Transforming one cityscape at a time, East London-based artist Lakwena Maciver’s work is unparalleled in ambition and impact. Her intensely coloured, large-scale, graphic design-inspired murals have taken over the streets of London, New York and Miami with hopeful affirmations and striking colour-schemes. Whether it’s London’s Southbank, a youth detention centre in Arkansas or her own studio work, the ideas behind her practice are undeniably progressive and empowering. Much more powerful than just ‘feel good’ messaging – her ideas are rooted in Afrofuturism, spirituality and heritage. In person, Lakwena is as radiant and wholehearted as her artwork. She exudes a calm assuredness that is a blessing to encounter and her distinctive voice and presence is what so many people are drawn to. With community, people and representation at the heart of what she does, she is a much-needed figure in the contemporary British art scene. Spending the morning in her charismatic studio above Ridley Road Market in Dalston, we talked to the esteemed artist about the importance of murals in communities of colour, imposter syndrome, and why saying yes has always taken her to the next level.
How do your ideas manifest?
All of this – the murals, the paintings, the drawings – is really one whole body of work that leads on from one piece to another. It all began with this book I read called Echoes of Eden, which talks about this idea of paradise and how it pops up in a lot of cultures. This idea of heaven. All of my work has kind of flowed from that. It’s about the future.
In terms of materials and process, is it difficult or straight-forward producing work that exists outside?
I generally use household paint that is weather proof. But interestingly, one of the first walls I did in Miami, I used gold spray paint and the text read ‘I remember paradise’. The gold paint weathered, but it was nice because I was trying to comment on this sense of loss. I remember once I saw this advert made from litmus paper. It was blue and slowly turned red to show the acidy of the rain. I’m really interested in the layers of meaning in material. That’s why a collaboration I did with womenswear designer Phillipa Long was interesting. It was really exciting for me because of the nature of fabric. It’s more delicate than a flat wall. I always want to be pushing what I am doing and stretching myself.

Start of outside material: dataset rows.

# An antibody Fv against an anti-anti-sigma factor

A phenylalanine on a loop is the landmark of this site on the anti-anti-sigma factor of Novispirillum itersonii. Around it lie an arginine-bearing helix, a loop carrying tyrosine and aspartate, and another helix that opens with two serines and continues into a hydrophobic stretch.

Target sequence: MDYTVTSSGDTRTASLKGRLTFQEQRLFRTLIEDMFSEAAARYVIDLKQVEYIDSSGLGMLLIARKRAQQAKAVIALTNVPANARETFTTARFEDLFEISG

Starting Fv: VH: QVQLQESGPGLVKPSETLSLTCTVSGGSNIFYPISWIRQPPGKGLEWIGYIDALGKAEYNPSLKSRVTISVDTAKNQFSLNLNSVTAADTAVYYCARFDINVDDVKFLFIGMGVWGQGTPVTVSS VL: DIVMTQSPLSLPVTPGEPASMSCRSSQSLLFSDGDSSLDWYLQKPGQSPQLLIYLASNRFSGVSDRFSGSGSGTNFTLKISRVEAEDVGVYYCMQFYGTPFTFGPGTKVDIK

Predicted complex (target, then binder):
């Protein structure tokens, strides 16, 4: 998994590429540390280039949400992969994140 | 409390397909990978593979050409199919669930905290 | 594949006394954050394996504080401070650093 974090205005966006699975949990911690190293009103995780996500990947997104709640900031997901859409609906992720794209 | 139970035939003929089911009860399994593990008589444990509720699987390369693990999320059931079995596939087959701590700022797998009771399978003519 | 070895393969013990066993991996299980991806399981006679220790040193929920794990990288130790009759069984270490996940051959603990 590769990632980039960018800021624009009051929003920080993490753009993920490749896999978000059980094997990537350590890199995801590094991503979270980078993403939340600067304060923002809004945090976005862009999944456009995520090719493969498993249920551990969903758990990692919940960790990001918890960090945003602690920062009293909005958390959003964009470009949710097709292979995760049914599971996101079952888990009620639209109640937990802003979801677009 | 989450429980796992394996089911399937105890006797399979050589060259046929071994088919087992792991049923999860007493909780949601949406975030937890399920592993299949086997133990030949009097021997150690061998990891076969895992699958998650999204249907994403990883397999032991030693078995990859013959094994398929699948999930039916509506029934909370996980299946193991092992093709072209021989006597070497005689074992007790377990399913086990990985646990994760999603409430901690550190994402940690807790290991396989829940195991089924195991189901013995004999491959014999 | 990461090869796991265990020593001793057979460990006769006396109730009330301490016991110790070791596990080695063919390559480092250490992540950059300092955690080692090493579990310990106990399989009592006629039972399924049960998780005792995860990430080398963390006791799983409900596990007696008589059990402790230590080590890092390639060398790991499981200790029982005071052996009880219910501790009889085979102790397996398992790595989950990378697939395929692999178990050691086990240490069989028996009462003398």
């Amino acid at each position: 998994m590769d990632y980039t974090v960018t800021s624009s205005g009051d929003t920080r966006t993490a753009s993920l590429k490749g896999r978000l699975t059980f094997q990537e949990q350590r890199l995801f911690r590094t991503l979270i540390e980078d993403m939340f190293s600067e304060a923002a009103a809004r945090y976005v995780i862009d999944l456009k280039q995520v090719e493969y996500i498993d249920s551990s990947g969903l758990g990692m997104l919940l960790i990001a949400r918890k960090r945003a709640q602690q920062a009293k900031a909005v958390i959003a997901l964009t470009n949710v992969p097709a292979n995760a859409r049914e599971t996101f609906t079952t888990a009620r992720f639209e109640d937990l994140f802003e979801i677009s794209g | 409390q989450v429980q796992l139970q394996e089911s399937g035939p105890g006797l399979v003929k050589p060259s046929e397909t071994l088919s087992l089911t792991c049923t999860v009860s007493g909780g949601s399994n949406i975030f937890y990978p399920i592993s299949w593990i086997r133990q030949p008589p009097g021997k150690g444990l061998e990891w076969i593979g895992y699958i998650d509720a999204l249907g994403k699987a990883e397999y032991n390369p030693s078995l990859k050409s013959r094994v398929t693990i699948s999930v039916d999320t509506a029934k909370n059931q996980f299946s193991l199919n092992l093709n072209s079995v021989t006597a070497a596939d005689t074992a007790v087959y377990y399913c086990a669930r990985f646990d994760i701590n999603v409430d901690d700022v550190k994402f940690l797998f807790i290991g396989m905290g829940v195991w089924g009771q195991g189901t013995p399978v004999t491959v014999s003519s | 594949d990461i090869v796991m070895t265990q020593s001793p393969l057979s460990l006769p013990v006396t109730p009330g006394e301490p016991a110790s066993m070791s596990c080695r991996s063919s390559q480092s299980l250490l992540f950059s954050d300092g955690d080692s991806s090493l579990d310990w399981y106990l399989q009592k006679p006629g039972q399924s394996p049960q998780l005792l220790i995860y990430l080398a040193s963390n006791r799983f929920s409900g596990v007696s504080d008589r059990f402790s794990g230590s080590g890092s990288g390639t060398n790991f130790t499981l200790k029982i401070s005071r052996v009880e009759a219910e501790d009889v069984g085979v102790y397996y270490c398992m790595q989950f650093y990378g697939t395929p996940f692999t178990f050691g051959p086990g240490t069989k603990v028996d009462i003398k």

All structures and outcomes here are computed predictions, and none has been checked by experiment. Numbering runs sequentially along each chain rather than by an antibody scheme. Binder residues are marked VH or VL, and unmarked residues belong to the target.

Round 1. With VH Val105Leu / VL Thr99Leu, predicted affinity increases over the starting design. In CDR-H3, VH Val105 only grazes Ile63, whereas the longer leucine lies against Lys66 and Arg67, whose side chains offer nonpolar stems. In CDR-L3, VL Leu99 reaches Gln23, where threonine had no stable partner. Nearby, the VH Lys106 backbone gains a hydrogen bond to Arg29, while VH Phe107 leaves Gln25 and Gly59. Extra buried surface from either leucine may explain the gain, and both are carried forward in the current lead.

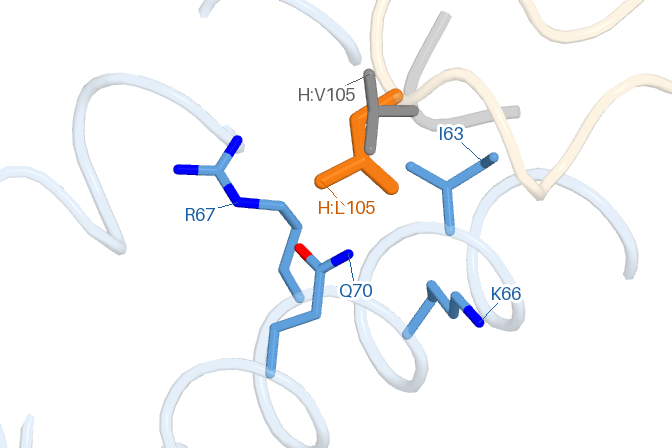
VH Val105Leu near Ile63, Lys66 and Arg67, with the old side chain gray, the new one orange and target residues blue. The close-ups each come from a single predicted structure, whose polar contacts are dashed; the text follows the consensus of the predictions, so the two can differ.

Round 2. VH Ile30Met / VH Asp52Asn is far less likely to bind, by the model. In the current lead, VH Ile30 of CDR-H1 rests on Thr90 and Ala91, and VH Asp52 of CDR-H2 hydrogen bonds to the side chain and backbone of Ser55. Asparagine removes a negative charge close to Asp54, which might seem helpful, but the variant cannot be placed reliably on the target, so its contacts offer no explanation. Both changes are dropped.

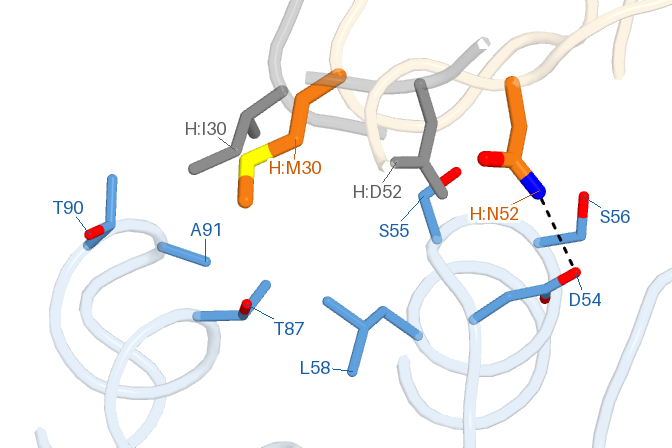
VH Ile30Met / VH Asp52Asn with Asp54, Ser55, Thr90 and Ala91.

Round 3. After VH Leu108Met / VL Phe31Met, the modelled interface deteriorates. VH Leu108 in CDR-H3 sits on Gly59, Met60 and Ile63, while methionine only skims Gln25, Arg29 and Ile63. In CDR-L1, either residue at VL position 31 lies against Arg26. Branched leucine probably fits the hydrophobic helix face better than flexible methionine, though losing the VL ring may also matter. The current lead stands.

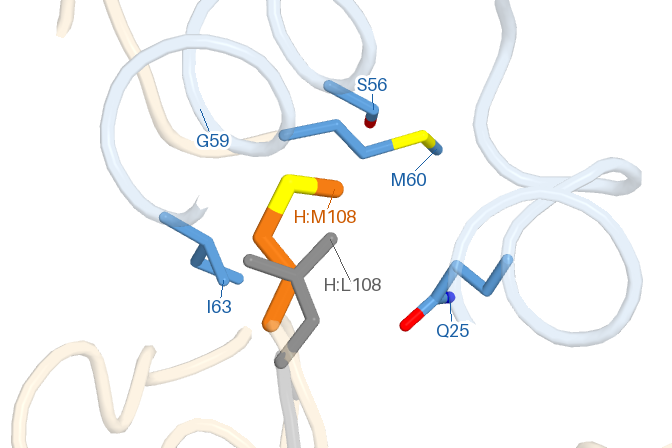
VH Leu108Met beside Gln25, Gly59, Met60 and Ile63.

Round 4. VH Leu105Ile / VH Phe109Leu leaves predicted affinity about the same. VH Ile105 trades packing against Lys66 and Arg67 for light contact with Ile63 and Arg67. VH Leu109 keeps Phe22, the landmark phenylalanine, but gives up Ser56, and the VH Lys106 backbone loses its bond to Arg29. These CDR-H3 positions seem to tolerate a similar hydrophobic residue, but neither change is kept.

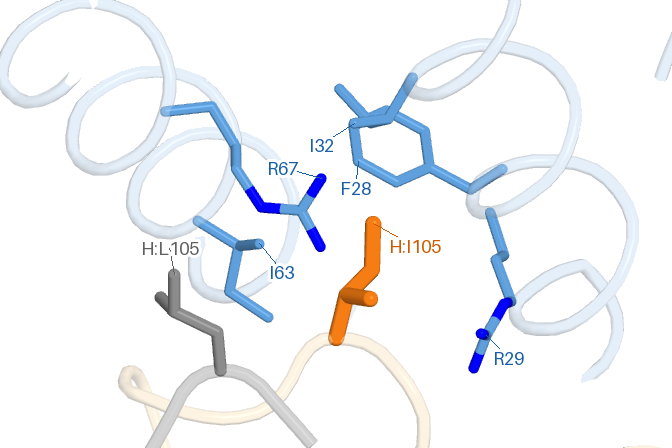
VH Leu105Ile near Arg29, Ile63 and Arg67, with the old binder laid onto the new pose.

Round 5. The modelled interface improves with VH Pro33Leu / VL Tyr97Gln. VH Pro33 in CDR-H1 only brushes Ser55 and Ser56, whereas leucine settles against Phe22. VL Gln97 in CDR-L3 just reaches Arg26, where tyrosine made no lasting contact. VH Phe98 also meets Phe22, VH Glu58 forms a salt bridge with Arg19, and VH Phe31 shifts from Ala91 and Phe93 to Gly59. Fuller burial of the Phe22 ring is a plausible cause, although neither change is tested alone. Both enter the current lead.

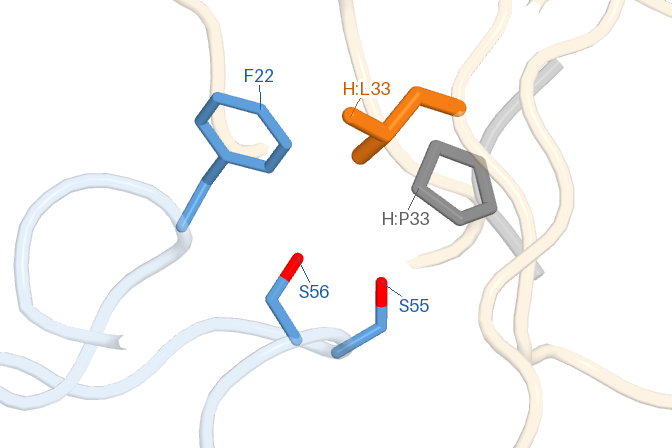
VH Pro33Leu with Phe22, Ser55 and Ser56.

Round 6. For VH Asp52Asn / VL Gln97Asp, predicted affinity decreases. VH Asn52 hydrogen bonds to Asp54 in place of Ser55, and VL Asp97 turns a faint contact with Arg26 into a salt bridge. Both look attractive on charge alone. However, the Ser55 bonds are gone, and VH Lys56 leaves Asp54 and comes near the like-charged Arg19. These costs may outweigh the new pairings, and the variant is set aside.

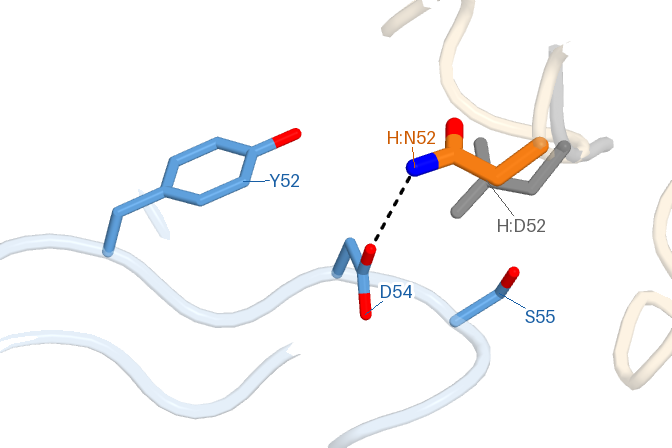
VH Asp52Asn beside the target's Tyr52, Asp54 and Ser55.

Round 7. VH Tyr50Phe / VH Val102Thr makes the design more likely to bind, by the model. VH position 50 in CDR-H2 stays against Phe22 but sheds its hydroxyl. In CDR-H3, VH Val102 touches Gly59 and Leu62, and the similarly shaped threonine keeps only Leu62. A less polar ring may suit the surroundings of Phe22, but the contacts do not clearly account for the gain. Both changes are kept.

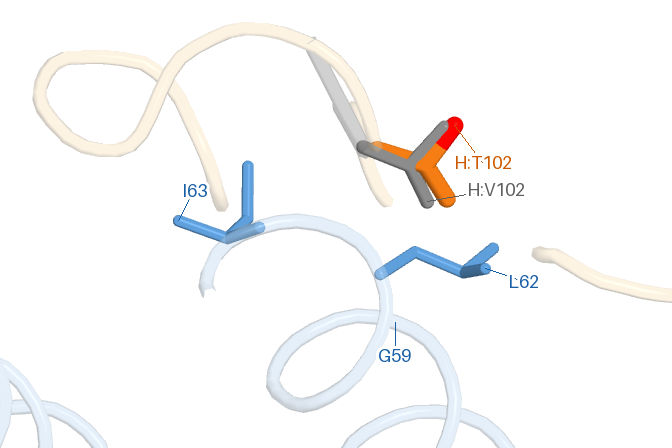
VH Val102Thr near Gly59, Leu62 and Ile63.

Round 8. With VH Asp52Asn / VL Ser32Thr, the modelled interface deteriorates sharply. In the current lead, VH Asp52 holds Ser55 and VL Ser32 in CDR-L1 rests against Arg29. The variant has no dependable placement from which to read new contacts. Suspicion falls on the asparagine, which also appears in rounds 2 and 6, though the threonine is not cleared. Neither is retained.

I studied graphic design, but ended up becoming an artist. I guess I felt limited by just making work for people. The way I was taught was very conceptual. My ideas didn’t need to be in a printed format so I ended up making these really massive paintings and that became the direction I eventually went in. I also started out painting signs in Borough Market. It was a hard job! It was a very masculine environment, but it paid better than other jobs I was doing at the time. Initially, the idea of being an artist never made sense to me. When I was young, I would do drawings for other kids in my school and people would say, ‘you should be an artist when you grow up’ but I’d say, ‘artists don’t make a lot of money’. This is when I was 9-years old! [Laughs]. Money was always an important thing in my family. I always wanted to be an accountant to make money but in secondary school, everything changed. I had an epiphany and I decided I wanted to do what I loved and become an artist but via graphic design because graphic design offered a tangible way of making money. I couldn’t have just gone to art school. I wouldn’t have known what to do! My parents aren’t artists but graphic design was my route into art. Also, that understanding of visual communication is useful to what I do. Words are really important to me.